Old Habits Die Hard
By Lucky Clover FOR LA2DAY.COM 05 Oct 2007

It's been nine years since last I saw your face, since last we laughed together about silly and familiar things. We were an alliance glued together by time, circumstance and inside jokes. Yes we were quite a pair; yes we were quite a team. I can't say exactly when it was or how it exactly happened but I know that just as the seasons change as did we until there was nothing but a whisper of a memory left between us. Your face changed and in the place where I used to find comfort and refuge had now turned into a configuration of strange features I found difficult to recognize. We tried, I'll give us that, tried so hard to hold together pieces of a puzzle that would no longer fit. We had grown up, grown weary of one another, grown apart and finally moved on.

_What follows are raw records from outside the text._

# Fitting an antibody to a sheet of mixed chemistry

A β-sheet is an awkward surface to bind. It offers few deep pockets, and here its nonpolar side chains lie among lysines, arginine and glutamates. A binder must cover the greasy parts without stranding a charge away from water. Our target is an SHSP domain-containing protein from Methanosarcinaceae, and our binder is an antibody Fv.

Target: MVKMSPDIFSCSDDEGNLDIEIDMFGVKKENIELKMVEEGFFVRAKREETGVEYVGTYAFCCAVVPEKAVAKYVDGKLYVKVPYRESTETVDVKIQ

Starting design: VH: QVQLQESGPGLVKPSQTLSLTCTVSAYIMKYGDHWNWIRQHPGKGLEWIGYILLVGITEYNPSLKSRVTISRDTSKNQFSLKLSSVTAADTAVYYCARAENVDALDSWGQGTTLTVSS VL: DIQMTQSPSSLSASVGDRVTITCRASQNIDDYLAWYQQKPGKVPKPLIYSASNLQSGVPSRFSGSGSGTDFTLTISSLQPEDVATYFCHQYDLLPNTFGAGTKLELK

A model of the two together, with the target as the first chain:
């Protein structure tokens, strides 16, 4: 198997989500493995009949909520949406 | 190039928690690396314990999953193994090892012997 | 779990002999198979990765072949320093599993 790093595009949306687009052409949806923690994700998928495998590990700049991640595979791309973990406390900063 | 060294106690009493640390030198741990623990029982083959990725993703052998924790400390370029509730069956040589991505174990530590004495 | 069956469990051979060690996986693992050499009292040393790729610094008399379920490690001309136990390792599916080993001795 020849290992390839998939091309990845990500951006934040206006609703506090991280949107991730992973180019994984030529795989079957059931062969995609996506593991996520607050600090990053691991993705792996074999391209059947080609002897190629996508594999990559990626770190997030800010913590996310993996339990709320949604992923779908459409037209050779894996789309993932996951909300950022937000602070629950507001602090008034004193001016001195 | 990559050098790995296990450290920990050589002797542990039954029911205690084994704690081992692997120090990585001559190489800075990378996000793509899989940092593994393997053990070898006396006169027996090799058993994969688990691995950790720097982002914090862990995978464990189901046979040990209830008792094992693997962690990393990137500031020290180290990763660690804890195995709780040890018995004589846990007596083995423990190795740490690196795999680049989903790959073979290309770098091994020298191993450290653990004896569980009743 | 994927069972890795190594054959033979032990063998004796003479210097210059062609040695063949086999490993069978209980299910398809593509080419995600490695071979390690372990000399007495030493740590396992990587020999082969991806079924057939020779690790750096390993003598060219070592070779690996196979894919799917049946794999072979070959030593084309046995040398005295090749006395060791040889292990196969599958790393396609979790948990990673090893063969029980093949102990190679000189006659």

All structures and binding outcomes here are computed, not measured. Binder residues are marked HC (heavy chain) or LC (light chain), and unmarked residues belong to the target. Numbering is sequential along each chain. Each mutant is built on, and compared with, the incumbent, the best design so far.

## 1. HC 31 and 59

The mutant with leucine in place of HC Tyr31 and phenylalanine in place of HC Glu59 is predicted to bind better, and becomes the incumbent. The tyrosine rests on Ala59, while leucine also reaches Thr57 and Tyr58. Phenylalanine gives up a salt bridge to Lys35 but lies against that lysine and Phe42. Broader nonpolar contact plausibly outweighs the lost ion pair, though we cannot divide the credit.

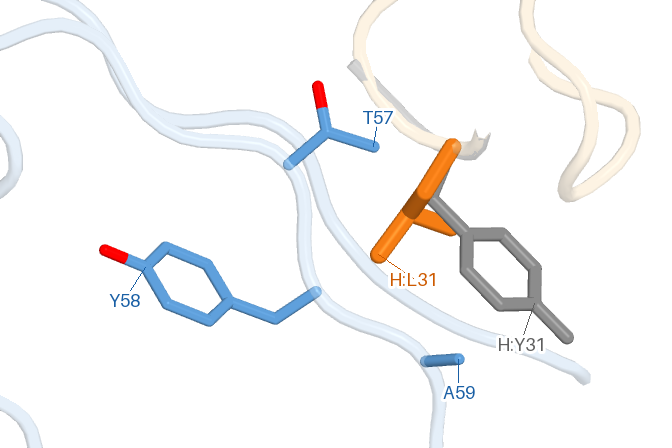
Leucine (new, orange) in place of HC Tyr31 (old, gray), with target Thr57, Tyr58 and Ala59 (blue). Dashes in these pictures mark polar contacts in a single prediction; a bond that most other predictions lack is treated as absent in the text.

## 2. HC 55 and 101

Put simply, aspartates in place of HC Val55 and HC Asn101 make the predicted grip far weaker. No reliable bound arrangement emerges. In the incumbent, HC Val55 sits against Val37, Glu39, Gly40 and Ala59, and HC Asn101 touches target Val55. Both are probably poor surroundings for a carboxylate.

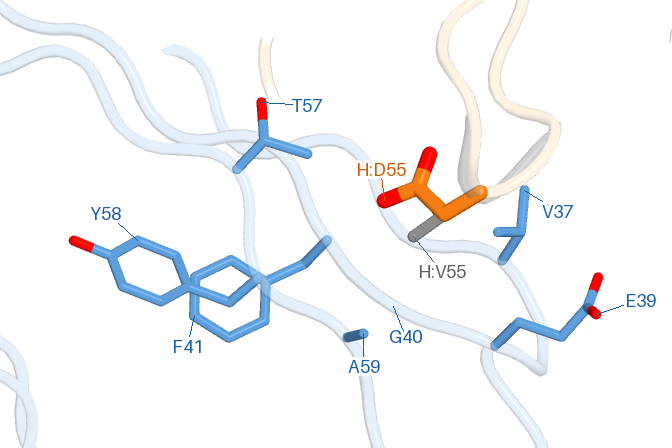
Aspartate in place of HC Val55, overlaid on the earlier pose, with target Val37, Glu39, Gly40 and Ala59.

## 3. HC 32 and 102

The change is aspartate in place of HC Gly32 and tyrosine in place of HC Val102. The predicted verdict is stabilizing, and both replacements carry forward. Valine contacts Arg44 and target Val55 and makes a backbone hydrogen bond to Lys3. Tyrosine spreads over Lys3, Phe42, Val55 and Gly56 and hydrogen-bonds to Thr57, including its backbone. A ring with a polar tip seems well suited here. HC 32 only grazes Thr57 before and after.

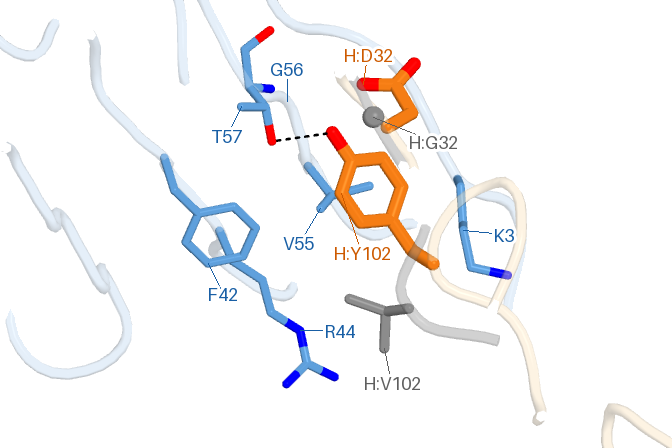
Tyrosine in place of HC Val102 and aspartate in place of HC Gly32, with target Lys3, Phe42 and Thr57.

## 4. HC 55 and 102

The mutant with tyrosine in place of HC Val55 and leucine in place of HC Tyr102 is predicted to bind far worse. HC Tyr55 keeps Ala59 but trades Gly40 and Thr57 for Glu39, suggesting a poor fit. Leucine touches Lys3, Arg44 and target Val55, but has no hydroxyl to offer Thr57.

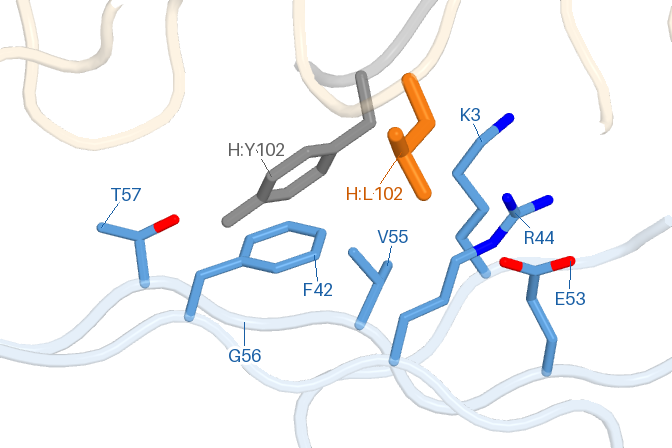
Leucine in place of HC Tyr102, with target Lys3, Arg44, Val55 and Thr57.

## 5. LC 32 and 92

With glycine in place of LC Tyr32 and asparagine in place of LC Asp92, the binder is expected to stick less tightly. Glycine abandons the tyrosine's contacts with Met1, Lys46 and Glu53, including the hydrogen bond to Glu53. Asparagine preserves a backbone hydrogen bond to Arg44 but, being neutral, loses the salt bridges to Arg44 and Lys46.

It was virtually transparent, and just about painless, a gradual ungluing of a friendship that had diminished as suddenly as it has been established. Suddenly there was no time for one another, suddenly there was too much "life" in the way and before too long we had been silent for far to long that when we finally did speak there was nothing left to say. We didn't even really say goodbye, just dillydallied our own separate ways, found new friends, new loves, new interests and new inside jokes. We never forgot though, still keep old pictured weathered in a shoe box, old letters full of silly adolescent dreams, hopes and worries, old mementoes only we would understand and smile about.
What happened to us? What happened to all of those relationships out there that end without rhyme without reason and without the slightest bit of explanation? There is something so innocent about two, or three, or four people meeting each other by chance and creating a world that they all reside in. Laughing, having fun, bridging gaps and creating memories. I suppose all things have a beginning and an end, all friendships form and falter and very few survive the test of time, the test of change.
Change comes for us all, it comes in waves of opportunity and apprehension, and we move with a timid grace toward the things that pull and call to us and summon us the most. There is no shame in moving on, no hard feelings in a wordless goodbye, no excuse plausible enough to justify the reasons for our departure. This is just the way things are.
But there is always a spark of hope, not all things lost are gone forever. There is always a chance for one more meeting, a drink for old time's sake, a lunch to reminisce and remember, a coffee date to talk about the good ole days, or just a drive to reenact so many drives before.
Moments are always taken for granted until they are slowly diminished into a lonely parallel universe forever traveling at the speed of light down memory lane. Friendships come and friendships go but the feeling will forever stay the same. So whether it's a friendship that has withstood the test of time, space and the continuum of all things intervening, or one that has shriveled up and died in both of your memories. It's never too late to catch up and smile about the past and consort about the future.